▸ Exercise brief
The entries follow. Print each one exactly.

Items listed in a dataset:
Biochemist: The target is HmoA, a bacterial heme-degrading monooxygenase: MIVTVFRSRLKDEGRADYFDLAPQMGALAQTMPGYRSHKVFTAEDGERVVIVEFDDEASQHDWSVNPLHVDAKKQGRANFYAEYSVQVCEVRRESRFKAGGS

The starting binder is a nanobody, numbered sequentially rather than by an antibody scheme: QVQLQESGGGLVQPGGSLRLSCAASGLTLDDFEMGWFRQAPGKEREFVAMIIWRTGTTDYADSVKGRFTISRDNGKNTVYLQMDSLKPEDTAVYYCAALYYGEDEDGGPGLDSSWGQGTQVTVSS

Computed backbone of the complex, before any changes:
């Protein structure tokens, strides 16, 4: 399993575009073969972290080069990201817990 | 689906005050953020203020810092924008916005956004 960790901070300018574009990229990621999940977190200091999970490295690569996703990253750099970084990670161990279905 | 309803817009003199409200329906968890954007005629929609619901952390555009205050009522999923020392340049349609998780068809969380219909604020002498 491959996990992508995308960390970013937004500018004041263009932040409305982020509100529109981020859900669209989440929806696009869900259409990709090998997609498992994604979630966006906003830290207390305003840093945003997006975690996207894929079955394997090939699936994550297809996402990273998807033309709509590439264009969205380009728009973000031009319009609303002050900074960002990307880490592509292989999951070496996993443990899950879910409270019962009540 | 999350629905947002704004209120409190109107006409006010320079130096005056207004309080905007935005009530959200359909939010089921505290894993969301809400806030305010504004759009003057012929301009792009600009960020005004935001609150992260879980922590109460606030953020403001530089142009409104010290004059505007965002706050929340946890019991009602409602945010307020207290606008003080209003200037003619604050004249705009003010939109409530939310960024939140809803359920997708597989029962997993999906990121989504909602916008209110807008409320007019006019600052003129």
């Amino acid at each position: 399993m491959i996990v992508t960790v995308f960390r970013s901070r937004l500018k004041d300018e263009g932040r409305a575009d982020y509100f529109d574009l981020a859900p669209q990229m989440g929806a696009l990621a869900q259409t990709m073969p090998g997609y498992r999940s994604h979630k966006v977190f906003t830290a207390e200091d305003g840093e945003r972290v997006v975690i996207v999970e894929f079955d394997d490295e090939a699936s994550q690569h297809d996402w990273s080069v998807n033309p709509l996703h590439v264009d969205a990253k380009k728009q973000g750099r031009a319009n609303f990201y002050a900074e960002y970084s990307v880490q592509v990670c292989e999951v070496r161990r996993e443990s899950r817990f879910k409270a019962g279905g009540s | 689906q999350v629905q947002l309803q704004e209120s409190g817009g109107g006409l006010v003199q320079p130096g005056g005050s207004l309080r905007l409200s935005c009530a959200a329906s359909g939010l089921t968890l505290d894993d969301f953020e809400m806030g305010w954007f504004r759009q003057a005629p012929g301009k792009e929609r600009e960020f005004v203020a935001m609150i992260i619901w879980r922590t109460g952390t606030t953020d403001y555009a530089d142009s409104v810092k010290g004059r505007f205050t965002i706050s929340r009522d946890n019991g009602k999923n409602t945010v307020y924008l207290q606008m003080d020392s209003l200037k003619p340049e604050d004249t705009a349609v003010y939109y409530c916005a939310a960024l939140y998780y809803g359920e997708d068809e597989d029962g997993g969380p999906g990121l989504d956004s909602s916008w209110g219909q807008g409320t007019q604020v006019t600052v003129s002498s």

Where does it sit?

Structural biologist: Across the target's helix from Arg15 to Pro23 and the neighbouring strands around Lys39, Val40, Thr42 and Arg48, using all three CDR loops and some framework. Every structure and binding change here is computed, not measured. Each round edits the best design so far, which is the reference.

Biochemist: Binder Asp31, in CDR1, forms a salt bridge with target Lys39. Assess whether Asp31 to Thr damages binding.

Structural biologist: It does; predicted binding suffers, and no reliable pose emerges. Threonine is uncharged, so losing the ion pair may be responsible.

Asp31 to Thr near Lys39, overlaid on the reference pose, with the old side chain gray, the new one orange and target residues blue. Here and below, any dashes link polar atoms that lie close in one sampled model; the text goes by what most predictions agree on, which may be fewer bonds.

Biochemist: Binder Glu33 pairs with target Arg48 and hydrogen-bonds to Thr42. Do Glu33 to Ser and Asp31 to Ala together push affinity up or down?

▸ Response to this task
Biochemist: The target is HmoA, a bacterial heme-degrading monooxygenase: MIVTVFRSRLKDEGRADYFDLAPQMGALAQTMPGYRSHKVFTAEDGERVVIVEFDDEASQHDWSVNPLHVDAKKQGRANFYAEYSVQVCEVRRESRFKAGGS

The starting binder is a nanobody, numbered sequentially rather than by an antibody scheme: QVQLQESGGGLVQPGGSLRLSCAASGLTLDDFEMGWFRQAPGKEREFVAMIIWRTGTTDYADSVKGRFTISRDNGKNTVYLQMDSLKPEDTAVYYCAALYYGEDEDGGPGLDSSWGQGTQVTVSS

Computed backbone of the complex, before any changes:
């Protein structure tokens, strides 16, 4: 399993575009073969972290080069990201817990 | 689906005050953020203020810092924008916005956004 960790901070300018574009990229990621999940977190200091999970490295690569996703990253750099970084990670161990279905 | 309803817009003199409200329906968890954007005629929609619901952390555009205050009522999923020392340049349609998780068809969380219909604020002498 491959996990992508995308960390970013937004500018004041263009932040409305982020509100529109981020859900669209989440929806696009869900259409990709090998997609498992994604979630966006906003830290207390305003840093945003997006975690996207894929079955394997090939699936994550297809996402990273998807033309709509590439264009969205380009728009973000031009319009609303002050900074960002990307880490592509292989999951070496996993443990899950879910409270019962009540 | 999350629905947002704004209120409190109107006409006010320079130096005056207004309080905007935005009530959200359909939010089921505290894993969301809400806030305010504004759009003057012929301009792009600009960020005004935001609150992260879980922590109460606030953020403001530089142009409104010290004059505007965002706050929340946890019991009602409602945010307020207290606008003080209003200037003619604050004249705009003010939109409530939310960024939140809803359920997708597989029962997993999906990121989504909602916008209110807008409320007019006019600052003129």
């Amino acid at each position: 399993m491959i996990v992508t960790v995308f960390r970013s901070r937004l500018k004041d300018e263009g932040r409305a575009d982020y509100f529109d574009l981020a859900p669209q990229m989440g929806a696009l990621a869900q259409t990709m073969p090998g997609y498992r999940s994604h979630k966006v977190f906003t830290a207390e200091d305003g840093e945003r972290v997006v975690i996207v999970e894929f079955d394997d490295e090939a699936s994550q690569h297809d996402w990273s080069v998807n033309p709509l996703h590439v264009d969205a990253k380009k728009q973000g750099r031009a319009n609303f990201y002050a900074e960002y970084s990307v880490q592509v990670c292989e999951v070496r161990r996993e443990s899950r817990f879910k409270a019962g279905g009540s | 689906q999350v629905q947002l309803q704004e209120s409190g817009g109107g006409l006010v003199q320079p130096g005056g005050s207004l309080r905007l409200s935005c009530a959200a329906s359909g939010l089921t968890l505290d894993d969301f953020e809400m806030g305010w954007f504004r759009q003057a005629p012929g301009k792009e929609r600009e960020f005004v203020a935001m609150i992260i619901w879980r922590t109460g952390t606030t953020d403001y555009a530089d142009s409104v810092k010290g004059r505007f205050t965002i706050s929340r009522d946890n019991g009602k999923n409602t945010v307020y924008l207290q606008m003080d020392s209003l200037k003619p340049e604050d004249t705009a349609v003010y939109y409530c916005a939310a960024l939140y998780y809803g359920e997708d068809e597989d029962g997993g969380p999906g990121l989504d956004s909602s916008w209110g219909q807008g409320t007019q604020v006019t600052v003129s002498s």

Where does it sit?

Structural biologist: Across the target's helix from Arg15 to Pro23 and the neighbouring strands around Lys39, Val40, Thr42 and Arg48, using all three CDR loops and some framework. Every structure and binding change here is computed, not measured. Each round edits the best design so far, which is the reference.

Biochemist: Binder Asp31, in CDR1, forms a salt bridge with target Lys39. Assess whether Asp31 to Thr damages binding.

Structural biologist: It does; predicted binding suffers, and no reliable pose emerges. Threonine is uncharged, so losing the ion pair may be responsible.

Asp31 to Thr near Lys39, overlaid on the reference pose, with the old side chain gray, the new one orange and target residues blue. Here and below, any dashes link polar atoms that lie close in one sampled model; the text goes by what most predictions agree on, which may be fewer bonds.

Biochemist: Binder Glu33 pairs with target Arg48 and hydrogen-bonds to Thr42. Do Glu33 to Ser and Asp31 to Ala together push affinity up or down?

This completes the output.